When we apply these prior restraint standards to MBTA’s case, the results aren’t pretty. The MBTA relies primarily on the Computer Fraud and Abuse Act, a law designed to criminalize unauthorized access and damage to computer systems, and the issue here is whether the danger of any criminal activity resulting from the students’ speech would have been sufficient to maintain a valid prior restraint. The relevant case law points strongly toward there being a requirement of some imminent danger. In the absolute worst case scenario here, if these students were allowed to present their research and a few evil-doers used the research to get free rides on the Massachusetts public transit system, the damage done would be a few subway fares. Taken to an extreme, it could mean the premature obsolescence of the MBTA’s RFID card system. While obviously not a desirable outcome, this still clearly doesn’t threaten national security. For this reason, this prior restraint doesn’t seem to pass muster.

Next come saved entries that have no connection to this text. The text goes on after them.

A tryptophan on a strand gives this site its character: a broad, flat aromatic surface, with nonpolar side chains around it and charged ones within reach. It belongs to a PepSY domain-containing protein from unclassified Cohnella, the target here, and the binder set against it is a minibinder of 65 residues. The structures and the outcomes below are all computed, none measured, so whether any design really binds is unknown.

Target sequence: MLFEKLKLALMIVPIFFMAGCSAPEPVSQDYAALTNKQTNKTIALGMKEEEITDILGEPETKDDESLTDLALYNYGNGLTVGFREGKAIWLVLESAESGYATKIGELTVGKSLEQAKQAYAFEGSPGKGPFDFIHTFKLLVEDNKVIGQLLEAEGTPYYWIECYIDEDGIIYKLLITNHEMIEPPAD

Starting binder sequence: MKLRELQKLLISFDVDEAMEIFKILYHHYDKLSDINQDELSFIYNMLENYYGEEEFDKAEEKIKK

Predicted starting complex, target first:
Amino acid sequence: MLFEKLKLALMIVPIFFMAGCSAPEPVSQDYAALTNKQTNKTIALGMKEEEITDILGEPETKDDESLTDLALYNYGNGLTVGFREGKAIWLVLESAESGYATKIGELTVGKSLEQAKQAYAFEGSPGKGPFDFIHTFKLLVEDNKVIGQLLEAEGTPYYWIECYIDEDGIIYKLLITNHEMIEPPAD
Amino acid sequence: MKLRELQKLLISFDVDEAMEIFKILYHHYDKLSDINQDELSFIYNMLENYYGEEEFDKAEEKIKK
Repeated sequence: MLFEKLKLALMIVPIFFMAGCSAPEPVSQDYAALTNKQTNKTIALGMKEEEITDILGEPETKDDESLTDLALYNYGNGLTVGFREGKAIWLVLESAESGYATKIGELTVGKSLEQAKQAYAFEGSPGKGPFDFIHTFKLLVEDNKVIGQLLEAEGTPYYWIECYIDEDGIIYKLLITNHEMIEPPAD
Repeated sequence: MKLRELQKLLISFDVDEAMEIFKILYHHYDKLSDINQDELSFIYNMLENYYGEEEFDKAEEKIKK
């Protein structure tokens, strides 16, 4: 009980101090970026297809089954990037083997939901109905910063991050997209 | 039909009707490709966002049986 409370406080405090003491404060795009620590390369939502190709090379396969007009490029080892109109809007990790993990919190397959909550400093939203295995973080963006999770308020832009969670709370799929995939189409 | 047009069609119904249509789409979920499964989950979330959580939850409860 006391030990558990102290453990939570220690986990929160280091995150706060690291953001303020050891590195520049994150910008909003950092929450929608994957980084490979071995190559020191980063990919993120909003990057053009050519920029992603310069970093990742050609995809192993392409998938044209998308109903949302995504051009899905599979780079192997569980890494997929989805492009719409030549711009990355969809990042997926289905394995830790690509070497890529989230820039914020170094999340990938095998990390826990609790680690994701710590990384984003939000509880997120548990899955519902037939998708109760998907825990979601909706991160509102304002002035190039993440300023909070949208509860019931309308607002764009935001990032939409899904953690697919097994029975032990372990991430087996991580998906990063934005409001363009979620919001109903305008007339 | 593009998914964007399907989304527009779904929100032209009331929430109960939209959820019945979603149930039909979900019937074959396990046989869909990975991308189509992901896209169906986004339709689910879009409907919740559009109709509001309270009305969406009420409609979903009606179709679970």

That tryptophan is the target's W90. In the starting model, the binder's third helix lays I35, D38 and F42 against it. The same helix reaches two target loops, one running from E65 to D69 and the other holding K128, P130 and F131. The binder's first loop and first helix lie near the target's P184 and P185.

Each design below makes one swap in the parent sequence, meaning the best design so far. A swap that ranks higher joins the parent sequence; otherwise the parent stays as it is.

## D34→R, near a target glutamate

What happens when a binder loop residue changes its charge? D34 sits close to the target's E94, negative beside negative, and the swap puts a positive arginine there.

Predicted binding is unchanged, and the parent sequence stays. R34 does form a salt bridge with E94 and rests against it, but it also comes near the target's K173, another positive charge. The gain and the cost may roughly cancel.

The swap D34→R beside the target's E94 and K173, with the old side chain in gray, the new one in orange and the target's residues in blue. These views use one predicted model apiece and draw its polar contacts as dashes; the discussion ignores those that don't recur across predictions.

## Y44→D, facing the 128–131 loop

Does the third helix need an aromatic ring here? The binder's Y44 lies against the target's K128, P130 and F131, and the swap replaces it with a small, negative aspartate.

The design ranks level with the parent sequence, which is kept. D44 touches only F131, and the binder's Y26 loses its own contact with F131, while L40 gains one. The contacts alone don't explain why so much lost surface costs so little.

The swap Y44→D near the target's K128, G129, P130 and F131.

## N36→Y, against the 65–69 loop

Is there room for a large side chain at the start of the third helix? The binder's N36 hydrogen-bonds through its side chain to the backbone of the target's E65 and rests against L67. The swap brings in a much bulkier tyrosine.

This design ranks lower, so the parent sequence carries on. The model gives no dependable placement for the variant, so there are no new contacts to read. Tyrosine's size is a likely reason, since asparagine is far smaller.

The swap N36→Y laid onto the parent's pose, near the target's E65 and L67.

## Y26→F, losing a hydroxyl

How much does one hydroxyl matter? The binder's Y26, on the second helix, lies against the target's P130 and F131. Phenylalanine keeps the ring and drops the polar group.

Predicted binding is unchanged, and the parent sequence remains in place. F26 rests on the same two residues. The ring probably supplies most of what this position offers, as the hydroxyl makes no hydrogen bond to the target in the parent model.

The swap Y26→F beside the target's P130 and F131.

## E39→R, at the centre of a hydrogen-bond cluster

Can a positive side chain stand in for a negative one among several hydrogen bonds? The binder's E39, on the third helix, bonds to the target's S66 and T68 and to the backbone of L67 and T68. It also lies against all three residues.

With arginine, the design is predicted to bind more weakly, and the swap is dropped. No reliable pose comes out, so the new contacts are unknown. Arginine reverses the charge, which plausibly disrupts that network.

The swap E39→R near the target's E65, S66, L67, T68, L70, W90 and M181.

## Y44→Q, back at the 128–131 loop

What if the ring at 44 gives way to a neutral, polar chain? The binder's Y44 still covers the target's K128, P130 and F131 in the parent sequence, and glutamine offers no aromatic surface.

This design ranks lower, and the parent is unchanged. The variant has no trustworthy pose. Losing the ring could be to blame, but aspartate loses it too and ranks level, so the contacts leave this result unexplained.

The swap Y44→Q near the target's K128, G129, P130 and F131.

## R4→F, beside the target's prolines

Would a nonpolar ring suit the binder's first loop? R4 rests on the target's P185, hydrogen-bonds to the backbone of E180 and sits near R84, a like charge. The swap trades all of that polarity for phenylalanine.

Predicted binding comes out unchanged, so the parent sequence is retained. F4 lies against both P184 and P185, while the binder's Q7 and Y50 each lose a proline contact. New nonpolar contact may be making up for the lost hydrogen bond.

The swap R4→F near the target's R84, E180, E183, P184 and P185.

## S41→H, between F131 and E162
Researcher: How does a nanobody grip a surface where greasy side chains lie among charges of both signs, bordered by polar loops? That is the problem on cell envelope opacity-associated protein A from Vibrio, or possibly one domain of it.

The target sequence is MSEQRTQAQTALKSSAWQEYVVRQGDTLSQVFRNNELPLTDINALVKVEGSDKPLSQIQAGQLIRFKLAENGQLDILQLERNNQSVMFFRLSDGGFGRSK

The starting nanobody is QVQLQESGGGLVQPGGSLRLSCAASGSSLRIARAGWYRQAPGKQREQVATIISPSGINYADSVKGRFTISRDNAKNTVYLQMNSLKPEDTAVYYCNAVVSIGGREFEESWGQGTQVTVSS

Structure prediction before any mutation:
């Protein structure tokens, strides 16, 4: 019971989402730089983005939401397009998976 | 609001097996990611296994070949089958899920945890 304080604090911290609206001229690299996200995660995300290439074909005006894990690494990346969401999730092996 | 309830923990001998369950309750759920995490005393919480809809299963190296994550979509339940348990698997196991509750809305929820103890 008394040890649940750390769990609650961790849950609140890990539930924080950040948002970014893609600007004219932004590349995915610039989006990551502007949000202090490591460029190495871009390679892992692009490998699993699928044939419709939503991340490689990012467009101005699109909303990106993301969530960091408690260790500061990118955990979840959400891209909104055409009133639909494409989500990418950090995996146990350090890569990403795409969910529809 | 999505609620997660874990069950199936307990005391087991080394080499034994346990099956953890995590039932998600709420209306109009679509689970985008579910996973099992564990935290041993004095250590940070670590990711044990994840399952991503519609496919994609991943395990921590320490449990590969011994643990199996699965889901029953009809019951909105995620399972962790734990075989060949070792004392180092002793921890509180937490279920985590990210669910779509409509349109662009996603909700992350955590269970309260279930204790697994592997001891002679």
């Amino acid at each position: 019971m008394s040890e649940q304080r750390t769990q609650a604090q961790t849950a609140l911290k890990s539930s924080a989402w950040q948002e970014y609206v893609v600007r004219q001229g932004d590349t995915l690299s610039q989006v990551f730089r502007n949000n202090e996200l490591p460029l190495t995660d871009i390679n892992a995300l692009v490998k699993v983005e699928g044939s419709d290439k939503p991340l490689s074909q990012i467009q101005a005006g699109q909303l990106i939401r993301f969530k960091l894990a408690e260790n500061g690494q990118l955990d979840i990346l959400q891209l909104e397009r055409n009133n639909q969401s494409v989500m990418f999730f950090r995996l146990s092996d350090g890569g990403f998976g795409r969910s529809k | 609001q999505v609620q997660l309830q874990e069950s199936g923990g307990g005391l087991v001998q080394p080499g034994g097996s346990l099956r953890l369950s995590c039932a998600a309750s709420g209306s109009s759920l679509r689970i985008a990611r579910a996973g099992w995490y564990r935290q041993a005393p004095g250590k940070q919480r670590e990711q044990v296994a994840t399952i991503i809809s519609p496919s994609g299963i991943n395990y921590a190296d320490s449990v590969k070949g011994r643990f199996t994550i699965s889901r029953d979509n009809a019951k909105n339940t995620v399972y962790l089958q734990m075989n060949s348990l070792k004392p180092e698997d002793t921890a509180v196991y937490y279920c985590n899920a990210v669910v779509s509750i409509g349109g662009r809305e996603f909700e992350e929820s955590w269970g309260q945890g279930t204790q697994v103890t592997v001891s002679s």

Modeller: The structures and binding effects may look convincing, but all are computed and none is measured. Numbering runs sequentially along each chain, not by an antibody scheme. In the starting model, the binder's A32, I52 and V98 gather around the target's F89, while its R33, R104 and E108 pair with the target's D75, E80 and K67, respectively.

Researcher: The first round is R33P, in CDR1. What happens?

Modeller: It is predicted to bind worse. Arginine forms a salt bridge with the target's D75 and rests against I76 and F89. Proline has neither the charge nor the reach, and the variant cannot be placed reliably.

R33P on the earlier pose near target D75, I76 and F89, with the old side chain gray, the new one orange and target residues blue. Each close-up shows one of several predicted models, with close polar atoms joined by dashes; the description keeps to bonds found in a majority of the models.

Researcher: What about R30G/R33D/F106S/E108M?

If you follow technology law, you might be drawing a parallel to the DeCSS case, in which the Court of Appeals for the Second Circuit held that a defendant could be enjoined from releasing a computer program that makes it possible to copy DVD movies in violation of the relevant provision of the Digital Millennium Copyright Act. But this case is easily distinguishable. In the DeCSS case, the appellate judges skirted around the free speech issue by contending that computer programs have both “speech and non-speech” features, and that the injunction only targeted the “non-speech” ones. That argument might fly for regulating computer programs, but I don’t think it’s possible to argue that a speech at an academic conference has any significant “non-speech” qualities that could be exempt from First Amendment protection.
It seems clear to me that the temporary restraining order issued in this case was an unconstitutional prior restraint. However, I don’t place all of the blame here on Judge Woodlock. There was a right and a wrong way for the MBTA to handle this situation. The right way was to listen to (or read a transcript of) the students’ research into the inherent vulnerabilities of magnetic and RFID systems and to modify their systems to be more robust. The wrong way was to silence public discourse on the subject and to continue pretending that their system is a good one.
Unfortunately, the MBTA chose the wrong course of action, and –worse — a federal judge let them get away with it.